Perhaps the most significant money-spinner for Nortel from ICA, however, is the area of services, and indeed, the company is already recruiting staff for an EMEA Competency Center in Maidenhead in the UK, to which four Microsoft staffers have already been transferred on a full-time basis.

It will be for proof-of-concept with our own and third-party vendors’ kit and may include work around the Microsoft’s Duet partnership with SAP [for integration between its apps and the SAP enterprise app portfolio], Rowe explained.

Beyond the Competency Center, Nortel will deliver business and network consultancy, including audits, technical design, installation, maintenance and managed services around the joint portfolio and third-party kit, he said.
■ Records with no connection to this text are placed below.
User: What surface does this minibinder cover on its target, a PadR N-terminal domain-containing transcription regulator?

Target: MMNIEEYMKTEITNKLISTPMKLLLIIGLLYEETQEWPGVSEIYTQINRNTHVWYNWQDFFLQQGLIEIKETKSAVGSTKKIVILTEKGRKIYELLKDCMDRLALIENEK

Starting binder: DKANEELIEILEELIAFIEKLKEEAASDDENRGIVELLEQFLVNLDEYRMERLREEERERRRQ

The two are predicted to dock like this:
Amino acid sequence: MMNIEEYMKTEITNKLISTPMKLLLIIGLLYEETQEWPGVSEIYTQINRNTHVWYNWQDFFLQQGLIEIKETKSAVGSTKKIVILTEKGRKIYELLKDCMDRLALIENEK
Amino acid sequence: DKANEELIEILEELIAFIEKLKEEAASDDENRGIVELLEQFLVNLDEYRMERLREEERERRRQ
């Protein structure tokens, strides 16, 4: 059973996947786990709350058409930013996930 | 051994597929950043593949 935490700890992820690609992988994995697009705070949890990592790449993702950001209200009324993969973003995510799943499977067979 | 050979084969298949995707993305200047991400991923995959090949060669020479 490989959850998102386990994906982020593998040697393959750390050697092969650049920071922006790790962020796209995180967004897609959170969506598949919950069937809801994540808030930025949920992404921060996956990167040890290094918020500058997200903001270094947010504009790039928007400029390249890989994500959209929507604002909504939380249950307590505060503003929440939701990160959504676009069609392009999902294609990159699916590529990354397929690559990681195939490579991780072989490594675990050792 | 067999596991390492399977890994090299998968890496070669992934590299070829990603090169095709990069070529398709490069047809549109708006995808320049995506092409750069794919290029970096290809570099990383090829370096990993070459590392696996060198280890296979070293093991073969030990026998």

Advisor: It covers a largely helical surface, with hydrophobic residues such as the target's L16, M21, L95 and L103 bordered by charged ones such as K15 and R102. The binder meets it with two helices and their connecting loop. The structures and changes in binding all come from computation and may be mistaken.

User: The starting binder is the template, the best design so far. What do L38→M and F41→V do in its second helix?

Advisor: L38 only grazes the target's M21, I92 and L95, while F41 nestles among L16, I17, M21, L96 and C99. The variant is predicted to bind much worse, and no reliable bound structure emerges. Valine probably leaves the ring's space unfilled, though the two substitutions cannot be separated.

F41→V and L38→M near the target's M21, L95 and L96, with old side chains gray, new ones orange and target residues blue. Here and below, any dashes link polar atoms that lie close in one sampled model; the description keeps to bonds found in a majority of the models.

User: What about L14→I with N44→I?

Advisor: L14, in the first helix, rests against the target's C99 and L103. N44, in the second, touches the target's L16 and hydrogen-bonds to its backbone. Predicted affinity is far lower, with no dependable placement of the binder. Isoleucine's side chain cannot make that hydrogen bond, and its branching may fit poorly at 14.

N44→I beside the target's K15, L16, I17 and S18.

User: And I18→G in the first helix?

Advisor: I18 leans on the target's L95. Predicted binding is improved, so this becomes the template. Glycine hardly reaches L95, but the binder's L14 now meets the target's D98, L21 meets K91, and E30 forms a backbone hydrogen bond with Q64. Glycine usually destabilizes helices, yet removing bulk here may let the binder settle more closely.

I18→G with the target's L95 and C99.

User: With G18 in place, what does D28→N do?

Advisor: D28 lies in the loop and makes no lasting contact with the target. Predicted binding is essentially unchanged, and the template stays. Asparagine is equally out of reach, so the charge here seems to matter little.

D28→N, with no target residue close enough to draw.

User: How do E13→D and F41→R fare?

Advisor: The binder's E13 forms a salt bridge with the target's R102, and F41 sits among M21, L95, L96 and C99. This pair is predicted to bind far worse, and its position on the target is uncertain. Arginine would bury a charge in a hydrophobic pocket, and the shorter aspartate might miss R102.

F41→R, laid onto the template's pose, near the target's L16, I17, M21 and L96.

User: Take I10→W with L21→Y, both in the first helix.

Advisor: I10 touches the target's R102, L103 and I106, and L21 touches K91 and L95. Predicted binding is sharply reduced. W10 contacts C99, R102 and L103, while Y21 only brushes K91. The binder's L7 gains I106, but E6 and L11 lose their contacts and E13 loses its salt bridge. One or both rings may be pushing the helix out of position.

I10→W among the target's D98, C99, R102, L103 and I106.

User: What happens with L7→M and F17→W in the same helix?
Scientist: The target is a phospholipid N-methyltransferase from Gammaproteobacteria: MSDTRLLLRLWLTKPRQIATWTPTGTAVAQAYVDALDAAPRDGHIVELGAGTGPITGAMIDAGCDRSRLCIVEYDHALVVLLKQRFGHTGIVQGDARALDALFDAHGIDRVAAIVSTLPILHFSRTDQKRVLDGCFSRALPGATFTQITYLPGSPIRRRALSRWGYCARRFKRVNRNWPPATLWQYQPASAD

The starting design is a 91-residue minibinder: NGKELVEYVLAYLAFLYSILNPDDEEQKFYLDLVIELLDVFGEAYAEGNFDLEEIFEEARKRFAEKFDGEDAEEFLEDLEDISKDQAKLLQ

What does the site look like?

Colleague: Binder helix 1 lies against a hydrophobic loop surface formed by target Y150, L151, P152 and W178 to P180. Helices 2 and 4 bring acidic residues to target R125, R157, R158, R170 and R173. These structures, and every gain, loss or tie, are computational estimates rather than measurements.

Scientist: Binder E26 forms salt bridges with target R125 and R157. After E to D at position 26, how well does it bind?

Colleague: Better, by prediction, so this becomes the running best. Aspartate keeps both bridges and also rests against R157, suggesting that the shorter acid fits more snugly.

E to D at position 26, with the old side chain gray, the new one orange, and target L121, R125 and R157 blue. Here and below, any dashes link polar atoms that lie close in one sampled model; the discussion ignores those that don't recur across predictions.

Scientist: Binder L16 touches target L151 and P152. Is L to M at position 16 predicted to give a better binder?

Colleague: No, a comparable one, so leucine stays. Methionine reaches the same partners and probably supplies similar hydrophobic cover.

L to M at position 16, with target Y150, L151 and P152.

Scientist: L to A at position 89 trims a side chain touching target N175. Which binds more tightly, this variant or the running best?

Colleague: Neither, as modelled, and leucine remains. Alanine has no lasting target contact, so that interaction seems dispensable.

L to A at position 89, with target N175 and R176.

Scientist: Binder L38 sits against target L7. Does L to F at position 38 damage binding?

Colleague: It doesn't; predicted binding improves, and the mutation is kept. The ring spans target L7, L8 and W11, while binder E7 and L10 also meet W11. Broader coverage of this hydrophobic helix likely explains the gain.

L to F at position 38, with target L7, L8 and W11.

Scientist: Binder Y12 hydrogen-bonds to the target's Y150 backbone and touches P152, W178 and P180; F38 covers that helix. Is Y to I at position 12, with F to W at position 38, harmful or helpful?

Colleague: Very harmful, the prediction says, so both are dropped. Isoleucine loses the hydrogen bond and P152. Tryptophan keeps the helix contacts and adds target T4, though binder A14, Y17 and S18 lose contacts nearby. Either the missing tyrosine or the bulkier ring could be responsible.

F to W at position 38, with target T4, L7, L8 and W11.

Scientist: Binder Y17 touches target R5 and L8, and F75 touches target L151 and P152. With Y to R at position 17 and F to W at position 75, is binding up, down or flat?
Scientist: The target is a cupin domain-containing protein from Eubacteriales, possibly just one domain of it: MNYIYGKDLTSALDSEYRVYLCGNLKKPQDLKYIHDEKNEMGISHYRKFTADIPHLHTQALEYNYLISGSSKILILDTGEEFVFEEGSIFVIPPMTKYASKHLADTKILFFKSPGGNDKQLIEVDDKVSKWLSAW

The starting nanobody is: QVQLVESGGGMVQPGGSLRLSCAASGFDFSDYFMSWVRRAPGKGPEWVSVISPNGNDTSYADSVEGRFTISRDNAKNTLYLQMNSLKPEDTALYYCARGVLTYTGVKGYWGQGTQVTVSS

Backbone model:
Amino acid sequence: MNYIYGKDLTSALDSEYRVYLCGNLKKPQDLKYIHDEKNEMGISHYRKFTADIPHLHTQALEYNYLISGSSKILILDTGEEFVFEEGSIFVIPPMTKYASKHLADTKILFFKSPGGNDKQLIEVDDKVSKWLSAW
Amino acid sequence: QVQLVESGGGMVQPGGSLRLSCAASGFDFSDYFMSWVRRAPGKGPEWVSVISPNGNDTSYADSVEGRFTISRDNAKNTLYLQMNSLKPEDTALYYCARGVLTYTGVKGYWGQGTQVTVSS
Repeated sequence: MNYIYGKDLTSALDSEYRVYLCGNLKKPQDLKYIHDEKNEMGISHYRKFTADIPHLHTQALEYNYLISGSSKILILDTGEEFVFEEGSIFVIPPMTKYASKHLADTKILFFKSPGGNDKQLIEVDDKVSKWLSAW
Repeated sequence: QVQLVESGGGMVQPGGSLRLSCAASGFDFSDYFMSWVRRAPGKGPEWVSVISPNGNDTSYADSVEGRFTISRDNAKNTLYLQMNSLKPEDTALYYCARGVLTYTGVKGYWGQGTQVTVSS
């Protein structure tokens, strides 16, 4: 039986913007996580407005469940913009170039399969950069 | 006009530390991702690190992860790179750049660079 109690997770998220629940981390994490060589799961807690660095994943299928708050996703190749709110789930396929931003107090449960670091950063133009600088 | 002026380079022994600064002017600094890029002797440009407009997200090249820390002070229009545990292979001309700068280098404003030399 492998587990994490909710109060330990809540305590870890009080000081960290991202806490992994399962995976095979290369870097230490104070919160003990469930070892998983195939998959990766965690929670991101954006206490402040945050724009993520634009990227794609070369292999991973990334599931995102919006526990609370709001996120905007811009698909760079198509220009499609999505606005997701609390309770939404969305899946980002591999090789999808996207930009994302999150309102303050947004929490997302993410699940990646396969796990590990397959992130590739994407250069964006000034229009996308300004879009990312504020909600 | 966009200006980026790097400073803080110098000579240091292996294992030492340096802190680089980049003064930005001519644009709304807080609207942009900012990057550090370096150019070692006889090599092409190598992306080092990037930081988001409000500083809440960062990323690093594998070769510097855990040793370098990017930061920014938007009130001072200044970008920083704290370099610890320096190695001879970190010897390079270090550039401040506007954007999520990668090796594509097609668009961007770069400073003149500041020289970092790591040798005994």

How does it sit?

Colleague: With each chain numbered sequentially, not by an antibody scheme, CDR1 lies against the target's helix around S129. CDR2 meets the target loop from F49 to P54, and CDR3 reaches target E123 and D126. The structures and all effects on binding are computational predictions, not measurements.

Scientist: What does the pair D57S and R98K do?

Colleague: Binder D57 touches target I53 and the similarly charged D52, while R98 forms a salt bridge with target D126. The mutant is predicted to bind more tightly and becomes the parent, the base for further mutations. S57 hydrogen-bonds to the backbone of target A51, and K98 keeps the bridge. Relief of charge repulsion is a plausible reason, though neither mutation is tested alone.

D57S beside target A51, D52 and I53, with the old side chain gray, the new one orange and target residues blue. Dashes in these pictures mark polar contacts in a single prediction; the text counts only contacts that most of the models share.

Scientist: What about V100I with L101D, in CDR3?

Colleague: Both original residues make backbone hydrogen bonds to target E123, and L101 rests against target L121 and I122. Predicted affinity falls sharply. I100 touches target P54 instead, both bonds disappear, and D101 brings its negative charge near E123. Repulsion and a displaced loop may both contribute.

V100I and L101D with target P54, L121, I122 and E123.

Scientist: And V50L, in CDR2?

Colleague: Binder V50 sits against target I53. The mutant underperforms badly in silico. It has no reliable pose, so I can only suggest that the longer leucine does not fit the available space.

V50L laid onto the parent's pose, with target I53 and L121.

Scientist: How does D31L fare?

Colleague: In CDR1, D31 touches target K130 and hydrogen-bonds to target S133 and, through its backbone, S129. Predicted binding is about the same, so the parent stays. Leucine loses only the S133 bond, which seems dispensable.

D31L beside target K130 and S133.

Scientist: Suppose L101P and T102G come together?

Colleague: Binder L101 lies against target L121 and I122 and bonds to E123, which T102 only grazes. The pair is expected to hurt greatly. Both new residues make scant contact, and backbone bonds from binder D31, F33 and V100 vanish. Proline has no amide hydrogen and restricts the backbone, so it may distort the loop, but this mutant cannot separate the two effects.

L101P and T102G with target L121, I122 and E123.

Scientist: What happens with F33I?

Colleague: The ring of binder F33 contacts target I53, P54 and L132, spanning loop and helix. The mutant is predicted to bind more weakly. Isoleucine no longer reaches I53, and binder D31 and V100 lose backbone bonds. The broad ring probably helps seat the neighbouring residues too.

We’re also working with HP and other Microsoft partners on this, he added.

Already launched in the US and shortly to be unveiled in other geographies is the Proactive Voice Quality Monitoring service, with software agents in Nortel phones delivering passive continual voice quality monitoring data on jitter, packet loss and delay to an analytical back end provided by NetIQ.

We’ll have four solution areas within ICA, Rowe said. They are business-grade telephony (including mobility and clients), contact centers, conferencing and data.